Pemusnahan berbagai jenis barang ilegal yang dimusnahkan mulai dari rokok, minuman mengandung etil alkohol (MMEA)

Ribuan HP dan Barang Ilegal Lainnya Dimusnahkan Bea Cukai

PEKANBARU – Bea Cukai kembali melakukan pemusnahan terhadap barang ilegal hasil penindakan bernilai miliaran rupiah. Pemusnahan kali ini dilakukan di tiga kota, yaitu Pekanbaru, Bitung, dan Tarakan. Berbagai jenis barang ilegal yang dimusnahkan mulai dari rokok, minuman mengandung etil alkohol (MMEA), hingga narkotika.

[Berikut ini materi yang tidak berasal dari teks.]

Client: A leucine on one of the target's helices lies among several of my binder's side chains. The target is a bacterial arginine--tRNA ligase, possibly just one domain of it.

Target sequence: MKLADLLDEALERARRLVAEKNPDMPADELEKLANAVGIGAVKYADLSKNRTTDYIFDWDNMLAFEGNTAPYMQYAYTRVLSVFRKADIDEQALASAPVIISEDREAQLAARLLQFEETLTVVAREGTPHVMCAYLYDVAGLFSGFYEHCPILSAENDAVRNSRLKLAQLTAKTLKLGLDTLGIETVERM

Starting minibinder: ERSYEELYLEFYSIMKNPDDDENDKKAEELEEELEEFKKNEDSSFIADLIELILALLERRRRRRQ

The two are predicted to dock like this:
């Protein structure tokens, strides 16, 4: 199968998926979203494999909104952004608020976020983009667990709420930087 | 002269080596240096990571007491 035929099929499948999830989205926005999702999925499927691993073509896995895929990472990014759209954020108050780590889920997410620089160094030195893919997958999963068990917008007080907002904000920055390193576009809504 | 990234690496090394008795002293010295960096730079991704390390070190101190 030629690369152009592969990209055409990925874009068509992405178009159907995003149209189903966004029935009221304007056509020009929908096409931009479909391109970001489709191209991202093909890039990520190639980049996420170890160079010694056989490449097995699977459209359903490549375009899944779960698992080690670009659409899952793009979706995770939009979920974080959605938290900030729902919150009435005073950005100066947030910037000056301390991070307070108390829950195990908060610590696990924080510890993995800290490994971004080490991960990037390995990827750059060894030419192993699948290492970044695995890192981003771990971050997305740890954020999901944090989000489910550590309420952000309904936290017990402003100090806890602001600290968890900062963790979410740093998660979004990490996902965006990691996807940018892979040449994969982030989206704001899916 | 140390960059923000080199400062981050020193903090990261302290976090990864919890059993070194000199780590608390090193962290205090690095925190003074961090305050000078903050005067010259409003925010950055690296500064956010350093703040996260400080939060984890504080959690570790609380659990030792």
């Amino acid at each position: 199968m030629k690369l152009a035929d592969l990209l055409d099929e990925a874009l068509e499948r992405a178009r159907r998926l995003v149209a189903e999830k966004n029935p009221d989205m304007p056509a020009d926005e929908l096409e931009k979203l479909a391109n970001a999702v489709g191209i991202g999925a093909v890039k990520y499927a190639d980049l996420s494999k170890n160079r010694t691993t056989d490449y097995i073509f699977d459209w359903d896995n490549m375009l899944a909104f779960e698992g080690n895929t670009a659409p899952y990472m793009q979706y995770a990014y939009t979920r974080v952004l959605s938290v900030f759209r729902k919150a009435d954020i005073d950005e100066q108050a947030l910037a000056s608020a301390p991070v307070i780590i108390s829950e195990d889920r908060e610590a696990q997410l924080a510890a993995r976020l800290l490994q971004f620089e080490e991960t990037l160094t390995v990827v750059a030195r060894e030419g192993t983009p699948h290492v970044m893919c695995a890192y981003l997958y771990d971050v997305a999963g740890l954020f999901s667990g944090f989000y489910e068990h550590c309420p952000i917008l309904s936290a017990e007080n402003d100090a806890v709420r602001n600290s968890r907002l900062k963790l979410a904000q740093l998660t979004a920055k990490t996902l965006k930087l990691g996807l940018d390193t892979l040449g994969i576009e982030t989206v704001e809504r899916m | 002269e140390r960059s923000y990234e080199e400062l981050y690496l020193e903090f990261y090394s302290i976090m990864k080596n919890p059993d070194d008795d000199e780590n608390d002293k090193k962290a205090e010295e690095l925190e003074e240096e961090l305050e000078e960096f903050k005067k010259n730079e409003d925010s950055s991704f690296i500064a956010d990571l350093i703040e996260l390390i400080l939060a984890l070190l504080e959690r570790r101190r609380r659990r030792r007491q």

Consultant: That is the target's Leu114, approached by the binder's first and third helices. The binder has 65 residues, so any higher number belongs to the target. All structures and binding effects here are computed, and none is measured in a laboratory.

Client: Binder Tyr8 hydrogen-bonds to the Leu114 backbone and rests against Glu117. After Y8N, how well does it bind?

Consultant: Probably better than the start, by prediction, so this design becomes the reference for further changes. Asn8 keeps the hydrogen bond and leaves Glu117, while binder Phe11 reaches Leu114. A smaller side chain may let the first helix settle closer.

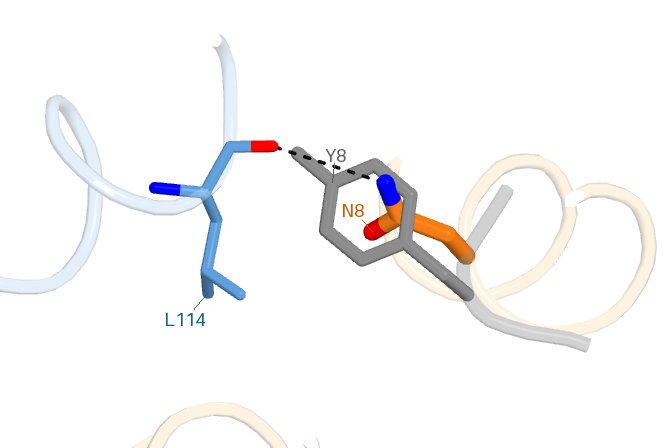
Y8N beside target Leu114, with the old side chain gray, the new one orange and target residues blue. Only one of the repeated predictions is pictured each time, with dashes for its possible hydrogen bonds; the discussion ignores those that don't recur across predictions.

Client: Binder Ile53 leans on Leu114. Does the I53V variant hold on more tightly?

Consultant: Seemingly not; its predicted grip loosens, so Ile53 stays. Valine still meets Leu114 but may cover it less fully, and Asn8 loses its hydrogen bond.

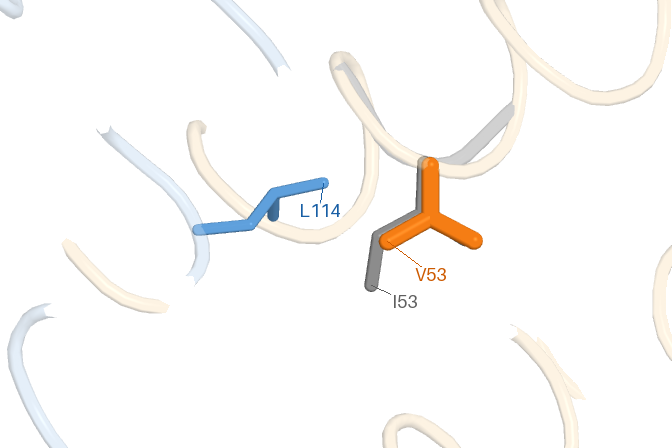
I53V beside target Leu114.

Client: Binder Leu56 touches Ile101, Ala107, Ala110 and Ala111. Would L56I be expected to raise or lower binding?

“Ini adalah bukti realisasi tugas dan fungsi pengawasan Bea Cukai. Satu siklus dari awal pencegahan, proses penindakan, tindak lanjut penindakan hingga pemusnahan ini, menujukkan komitmen dan solidaritas kerjasama kita untuk melaksanakan tugas,” kata Kasubdit Komunikasi dan Publikasi Bea Cukai, Tubagus Firman, Jumat (12/11). Firman mengatakan Bea Cukai Pekanbaru melakukan pemusnahan terhadap barang milik negara, berupa rokok, MMEA, handphone, barang elektronik, dan barang kiriman pos dengan potensi kerugian negara hingga Rp 20,1 miliar, pada Kamis (11/11). Seluruh barang bukti yang dimusnahkan merupakan hasil penindakan 2016-2021.
“Lebih dari 15 juta batang rokok, 1.314,88 liter MMEA, 1.824 buah handphone, 3.489 buah barang elektronik, 1.602 paket serta 4.929 buah kiriman pos, semua dimusnahkan dengan cara dipotong, dibakar, dan dilindas menggunakan alat berat,” rincinya. Di Bitung, pemusnahan barang legal dipusatkan di TPA Aertembaga.
Bea Cukai Bitung turut hadir dalam pemusnahan barang bukti tindak pidana khusus, berupa 3.232.000 batang rokok dilekati pita cukai palsu, dan empat kartu SIM ponsel, Kamis (21/10).
Seluruh barang bukti dimusnahkan telah memiliki kekuatan hukum tetap (inkracht) berdasarkan Putusan Pengadilan Negeri Bitung nomor 82/Pid.B/2021/PN Bit tanggal 16 September 2021 jo. Putusan Pengadilan Negeri Bitung nomor 83/Pid.B/2021/PN Bit tanggal 16 September 2021. Di Tarakan, Kalimantan Utara, pemusnahan berlangsung di halaman kantor Badan Narkotika Nasional Provinsi (BNNP) Kaltara. Bea Cukai Tarakan memusnahkan barang bukti berupa narkotika hasil penindakan BNPP Kaltara bersama Bea Cukai pada Kamis (11/11), berupa 2 bungkus plastik bening berisi kristal putih berisi narkotika golongan I jenis sabu-sabu dengan berat bruto 1.963,98 gram. Firman menegaskan pemusnahan barang ilegal yang dilakukan di berbagai daerah tersebut merupakan wujud nyata pengawasan dan sinergi yang apik dengan banyak instansi terkait. “Kami harap mampu memberikan efek jera bagi para pelaku dan mencegah terjadinya pelanggaran lagi,” tegas Firman. (mrk/jpnn)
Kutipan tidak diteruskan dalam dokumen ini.